Alarmingly, there’s one area where he does have a thought-out position—on Russia. ‘I think I would have a very, very good relationship with Putin. And I think I would have a very, very good relationship with Russia’, Trump said in the debate. He’s thoroughly aware of Putin’s authoritarianism, deceptiveness and violence in his near abroad, his damage to the anti-ISIL operation in Syria, his menace in Europe, and his suppression of domestic opposition. That’s not questioned. Rather, it’s lauded. As US intelligence figures Mike Morell and Mike Vickers, who’ve served both sides of US politics, said in an open letter to him: ‘You said as long as Putin says nice things about you, you will say nice things about him. That is not a standard by which a president should make policy decisions. That should not even enter your calculus. Your only question should be “what is in the best interest of the United States?”.’
No serious student of international politics has anything but contempt for the positions he adopts. But that misses the point as far as the election is concerned. Most voters aren’t serious students of those issues. Trump has a very low bar to jump here. He appears to be thinking and learning. Beyond that, little is demanded of him. He’s at least ticking the boxes and, though Clinton leads him on defence and foreign policy, he leads on dealing with terrorism. There’s likely to be a number of terrorist attacks in the US between now and polling day, albeit of the lone wolf variety. Ticking the boxes may be enough.
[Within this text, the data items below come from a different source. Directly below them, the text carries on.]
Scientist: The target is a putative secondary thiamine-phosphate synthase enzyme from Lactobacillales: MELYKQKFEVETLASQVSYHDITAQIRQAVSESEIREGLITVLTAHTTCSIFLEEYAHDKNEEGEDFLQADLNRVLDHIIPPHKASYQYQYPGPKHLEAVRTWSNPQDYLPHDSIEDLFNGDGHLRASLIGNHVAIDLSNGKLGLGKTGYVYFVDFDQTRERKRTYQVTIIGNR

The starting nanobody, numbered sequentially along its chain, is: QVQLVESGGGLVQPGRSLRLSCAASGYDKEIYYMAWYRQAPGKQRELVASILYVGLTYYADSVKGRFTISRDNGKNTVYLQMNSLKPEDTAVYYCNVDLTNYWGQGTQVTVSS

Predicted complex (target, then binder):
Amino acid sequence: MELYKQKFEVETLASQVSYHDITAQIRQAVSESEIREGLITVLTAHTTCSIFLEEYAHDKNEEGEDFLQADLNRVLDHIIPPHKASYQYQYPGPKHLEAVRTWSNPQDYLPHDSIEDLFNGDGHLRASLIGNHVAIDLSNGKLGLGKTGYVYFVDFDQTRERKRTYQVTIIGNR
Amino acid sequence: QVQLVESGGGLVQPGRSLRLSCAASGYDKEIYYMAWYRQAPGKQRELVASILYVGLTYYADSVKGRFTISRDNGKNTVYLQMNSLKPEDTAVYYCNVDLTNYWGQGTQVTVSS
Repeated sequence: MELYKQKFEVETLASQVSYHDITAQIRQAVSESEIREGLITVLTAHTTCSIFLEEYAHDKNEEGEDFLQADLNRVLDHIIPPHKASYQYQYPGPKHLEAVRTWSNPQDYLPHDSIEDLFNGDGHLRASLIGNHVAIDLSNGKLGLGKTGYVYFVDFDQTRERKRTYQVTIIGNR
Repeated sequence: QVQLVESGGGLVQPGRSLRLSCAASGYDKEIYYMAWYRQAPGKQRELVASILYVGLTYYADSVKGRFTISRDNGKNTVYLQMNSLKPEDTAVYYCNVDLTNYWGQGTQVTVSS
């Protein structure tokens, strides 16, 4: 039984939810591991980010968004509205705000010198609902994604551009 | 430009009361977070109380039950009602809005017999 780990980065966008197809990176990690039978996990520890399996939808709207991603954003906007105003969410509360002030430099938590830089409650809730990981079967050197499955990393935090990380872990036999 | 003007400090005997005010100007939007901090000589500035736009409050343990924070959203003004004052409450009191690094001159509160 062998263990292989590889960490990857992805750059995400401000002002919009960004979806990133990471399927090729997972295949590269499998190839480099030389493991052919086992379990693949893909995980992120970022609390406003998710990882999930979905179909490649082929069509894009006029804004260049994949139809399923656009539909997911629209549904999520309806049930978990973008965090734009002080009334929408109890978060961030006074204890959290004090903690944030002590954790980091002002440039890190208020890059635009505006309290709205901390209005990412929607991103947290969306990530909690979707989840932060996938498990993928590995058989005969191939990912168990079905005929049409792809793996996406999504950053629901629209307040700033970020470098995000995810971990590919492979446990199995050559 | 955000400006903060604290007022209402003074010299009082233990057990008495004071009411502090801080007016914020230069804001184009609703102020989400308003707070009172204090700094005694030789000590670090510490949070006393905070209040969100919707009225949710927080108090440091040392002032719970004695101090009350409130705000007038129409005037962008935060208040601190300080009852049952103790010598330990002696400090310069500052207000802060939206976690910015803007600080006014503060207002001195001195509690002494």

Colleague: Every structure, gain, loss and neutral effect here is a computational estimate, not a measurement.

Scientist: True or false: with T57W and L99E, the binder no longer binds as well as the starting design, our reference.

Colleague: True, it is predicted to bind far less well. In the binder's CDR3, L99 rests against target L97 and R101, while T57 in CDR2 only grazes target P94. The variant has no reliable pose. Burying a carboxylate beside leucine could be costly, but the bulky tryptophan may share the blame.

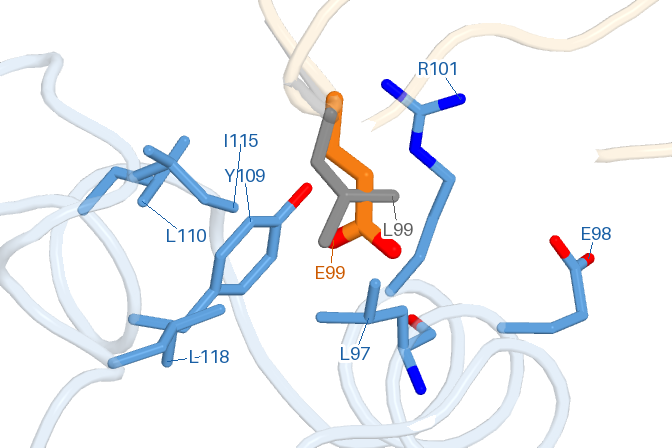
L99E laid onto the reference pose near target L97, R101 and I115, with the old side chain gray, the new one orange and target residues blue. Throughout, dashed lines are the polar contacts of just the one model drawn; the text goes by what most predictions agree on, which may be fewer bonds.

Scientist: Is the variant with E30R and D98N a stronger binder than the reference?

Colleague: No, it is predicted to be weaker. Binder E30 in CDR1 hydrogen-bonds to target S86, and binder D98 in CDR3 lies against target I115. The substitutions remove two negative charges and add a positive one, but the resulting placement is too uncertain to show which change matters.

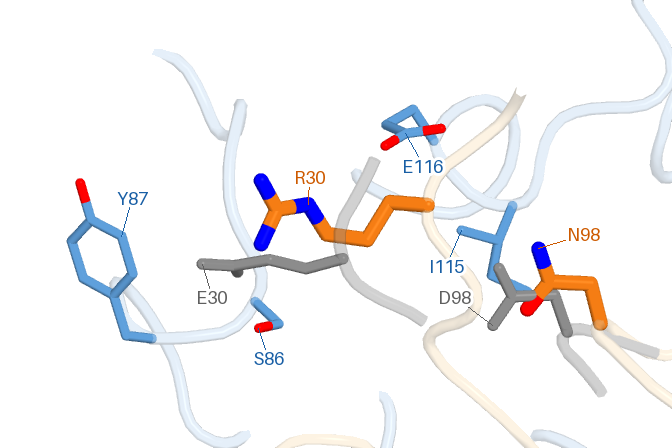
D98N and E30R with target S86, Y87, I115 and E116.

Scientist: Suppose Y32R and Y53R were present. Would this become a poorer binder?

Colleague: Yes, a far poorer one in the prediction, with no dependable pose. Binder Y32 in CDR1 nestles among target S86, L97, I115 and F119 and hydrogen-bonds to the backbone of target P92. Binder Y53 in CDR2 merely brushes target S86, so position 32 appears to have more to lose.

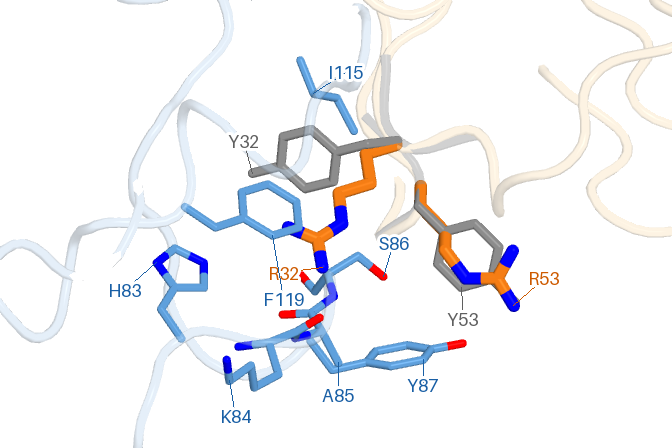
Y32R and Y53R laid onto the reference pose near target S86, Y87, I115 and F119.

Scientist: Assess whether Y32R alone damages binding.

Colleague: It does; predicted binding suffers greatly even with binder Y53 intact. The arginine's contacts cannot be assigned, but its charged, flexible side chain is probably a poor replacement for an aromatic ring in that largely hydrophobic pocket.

But he might have peaked too early. Clinton has a chance and now must put him away in the debates. In addition to her own efforts, she now has an increasingly popular Obama on her side. Not for him, the formal role of an incumbent President in his replacement campaign—an endorsement and not much more. Not for Obama, President Eisenhower’s tepid endorsement of his Vice President Richard Nixon when asked of his achievements, ‘give me a week and I will think of some’. Obama’s popularity is redolent of the old saying, ‘you don’t miss what you’ve got ‘til it’s gone’. He’s spending that political capital on Hillary.